In the lectures on software design and engineering principles, when discussing techniques of modularization and layering of software, the routines for rational arithmetic found in Structure and Interpretation of Computer Programs [Abel 85] have been used. One can demonstrate that it is possible to change the implementation of rational numbers without changing any code in layers above the implementation layer. The benefits of abstraction barriers is explored experimentally in a lab which asks students to form hypotheses concerning three different rational number implementations (don't remove common factors from numerator and denominator, remove common factors at construction and remove common factors at access), gather data, analyze results and draw conclusions. This experimentation involves comparisons based on speed or space used.
In the lectures on computer organization, a very simple one accumulator computer, having four instructions (load, store, add and subtract) is described. A J working model of this computer is given which allows students to not only see, in precise terms, the organization of this machine, but also run a few simple programs on this machine.

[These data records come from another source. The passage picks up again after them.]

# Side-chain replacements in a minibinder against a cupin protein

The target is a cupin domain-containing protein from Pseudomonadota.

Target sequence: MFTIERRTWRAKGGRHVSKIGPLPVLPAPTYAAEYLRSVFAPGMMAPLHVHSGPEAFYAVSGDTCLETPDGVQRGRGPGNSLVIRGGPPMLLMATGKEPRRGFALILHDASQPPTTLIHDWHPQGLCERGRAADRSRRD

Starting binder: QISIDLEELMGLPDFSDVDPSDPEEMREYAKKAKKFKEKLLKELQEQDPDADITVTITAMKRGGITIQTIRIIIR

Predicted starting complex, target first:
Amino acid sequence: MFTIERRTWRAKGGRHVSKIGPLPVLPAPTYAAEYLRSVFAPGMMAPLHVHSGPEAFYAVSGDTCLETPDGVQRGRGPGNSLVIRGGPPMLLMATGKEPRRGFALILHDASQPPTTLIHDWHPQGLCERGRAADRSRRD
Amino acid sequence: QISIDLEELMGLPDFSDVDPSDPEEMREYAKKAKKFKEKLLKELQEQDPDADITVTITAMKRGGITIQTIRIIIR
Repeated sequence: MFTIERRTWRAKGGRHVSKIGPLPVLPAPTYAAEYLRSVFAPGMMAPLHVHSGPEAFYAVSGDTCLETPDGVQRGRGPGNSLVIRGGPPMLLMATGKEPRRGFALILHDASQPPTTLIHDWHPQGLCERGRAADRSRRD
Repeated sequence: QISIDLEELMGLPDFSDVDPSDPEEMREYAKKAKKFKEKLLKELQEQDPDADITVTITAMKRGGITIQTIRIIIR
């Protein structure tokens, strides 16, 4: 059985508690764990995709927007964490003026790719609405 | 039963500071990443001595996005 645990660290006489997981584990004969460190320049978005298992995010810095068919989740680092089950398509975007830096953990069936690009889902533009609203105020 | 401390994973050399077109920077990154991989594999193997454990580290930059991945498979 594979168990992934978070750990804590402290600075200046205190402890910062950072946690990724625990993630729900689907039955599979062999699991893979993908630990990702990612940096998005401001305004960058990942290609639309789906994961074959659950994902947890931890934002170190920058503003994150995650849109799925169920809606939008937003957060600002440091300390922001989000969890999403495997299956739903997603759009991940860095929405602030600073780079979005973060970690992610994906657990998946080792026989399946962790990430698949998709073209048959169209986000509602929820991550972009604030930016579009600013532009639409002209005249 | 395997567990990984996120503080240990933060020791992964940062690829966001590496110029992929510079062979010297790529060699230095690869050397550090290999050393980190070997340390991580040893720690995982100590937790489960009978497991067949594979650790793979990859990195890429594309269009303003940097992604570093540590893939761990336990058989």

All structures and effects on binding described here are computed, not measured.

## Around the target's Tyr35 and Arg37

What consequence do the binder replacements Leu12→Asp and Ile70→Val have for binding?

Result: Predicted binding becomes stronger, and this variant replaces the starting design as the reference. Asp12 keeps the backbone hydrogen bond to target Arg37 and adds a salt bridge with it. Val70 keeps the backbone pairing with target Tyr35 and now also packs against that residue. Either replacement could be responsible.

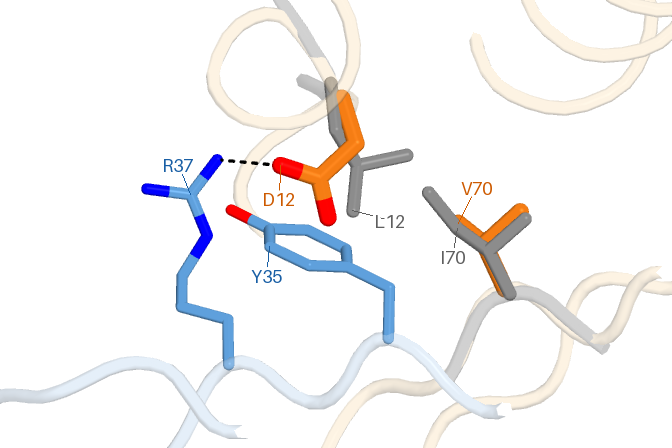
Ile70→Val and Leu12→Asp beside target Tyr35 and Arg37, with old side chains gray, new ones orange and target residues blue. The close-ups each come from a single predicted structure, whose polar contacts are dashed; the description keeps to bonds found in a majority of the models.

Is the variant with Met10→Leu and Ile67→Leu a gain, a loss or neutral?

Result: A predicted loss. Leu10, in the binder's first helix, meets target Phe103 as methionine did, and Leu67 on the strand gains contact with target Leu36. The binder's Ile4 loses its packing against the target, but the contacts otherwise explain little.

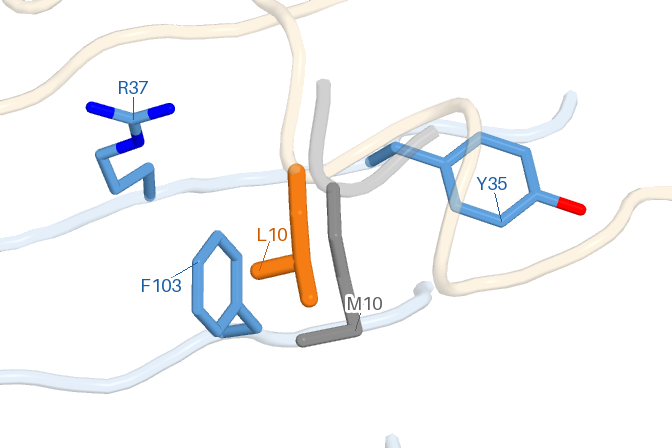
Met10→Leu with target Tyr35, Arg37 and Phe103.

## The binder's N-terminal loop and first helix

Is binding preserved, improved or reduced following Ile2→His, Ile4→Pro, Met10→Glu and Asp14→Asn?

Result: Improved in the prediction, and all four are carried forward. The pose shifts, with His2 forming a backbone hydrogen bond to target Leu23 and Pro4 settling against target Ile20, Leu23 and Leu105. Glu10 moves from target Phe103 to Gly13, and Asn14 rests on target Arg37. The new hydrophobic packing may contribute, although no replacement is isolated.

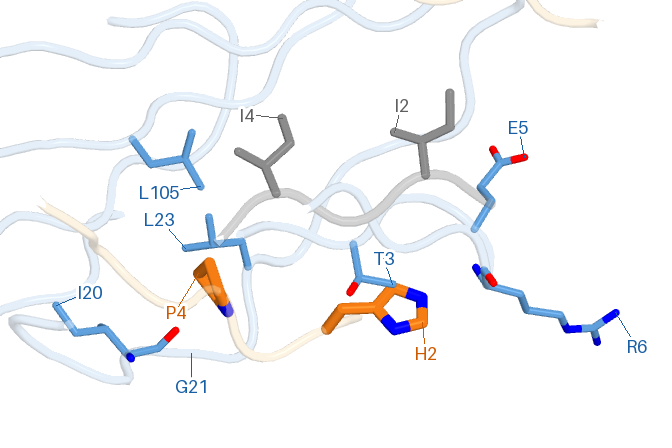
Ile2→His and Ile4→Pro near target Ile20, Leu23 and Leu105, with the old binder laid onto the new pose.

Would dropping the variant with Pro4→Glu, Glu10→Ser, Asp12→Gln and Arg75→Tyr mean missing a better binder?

The memory of this machine is modeled as a J vector. For example,
mem =: 0 0 0 0 307 108 409 22 3 0
models a memory containing a machine language program, starting in location 4, for the following J expression.
c =: a + b
A memory system has two operations, access and store. These are modeled in J as:
access =. 3 : 0
y. from mem
)
store =. 3 : 0
mem =: (1 from y.) (0 from y.) amend mem
)
A processor is modeled by a J function named proc. The processor contains three registers which are modeled by global variables ac, the accumulator, pc, the program counter and ir, the instruction register. The processor is modeled in J as:
proc =. 3 : 0
whilst. y. do.
NB. show registers and memory if tracing
displayRegisters ''
NB. fetch instruction
ir =: access pc
NB. increment pc
pc =: pc + 1
NB. decode instruction
('opCode' ; 'address') =. 100 100 rep ir
NB. interpret instruction
if. opCode = 1
do. ac =: ac + access address continue. end.
if. opCode = 2
do. ac =: ac - access address continue. end.
if. opCode = 3
do. ac =: access address continue. end.
if. opCode = 4
do. store address , ac continue.
else. 'invalid operation code' break. end.
end.
)
The processor is started with an argument of zero to execute a single instruction at a time, while running the processor with an argument of 1 causes continuous operation of the machine. A global variable, trace controls whether or not the registers and memory are displayed before each machine cycle as shown in the displayRegisters function.
displayRegisters =. 3 : 0
if. trace
do.
display 'pc= ' , (format pc) , ', ir= ' , (format ir) , ', ac= ' , format ac
display 'mem= ' , format mem
else. 0
end.
)
Here, again, the point of such descriptions is that they are readable by humans, yet each such description is also a working model which can be explored in the laboratory.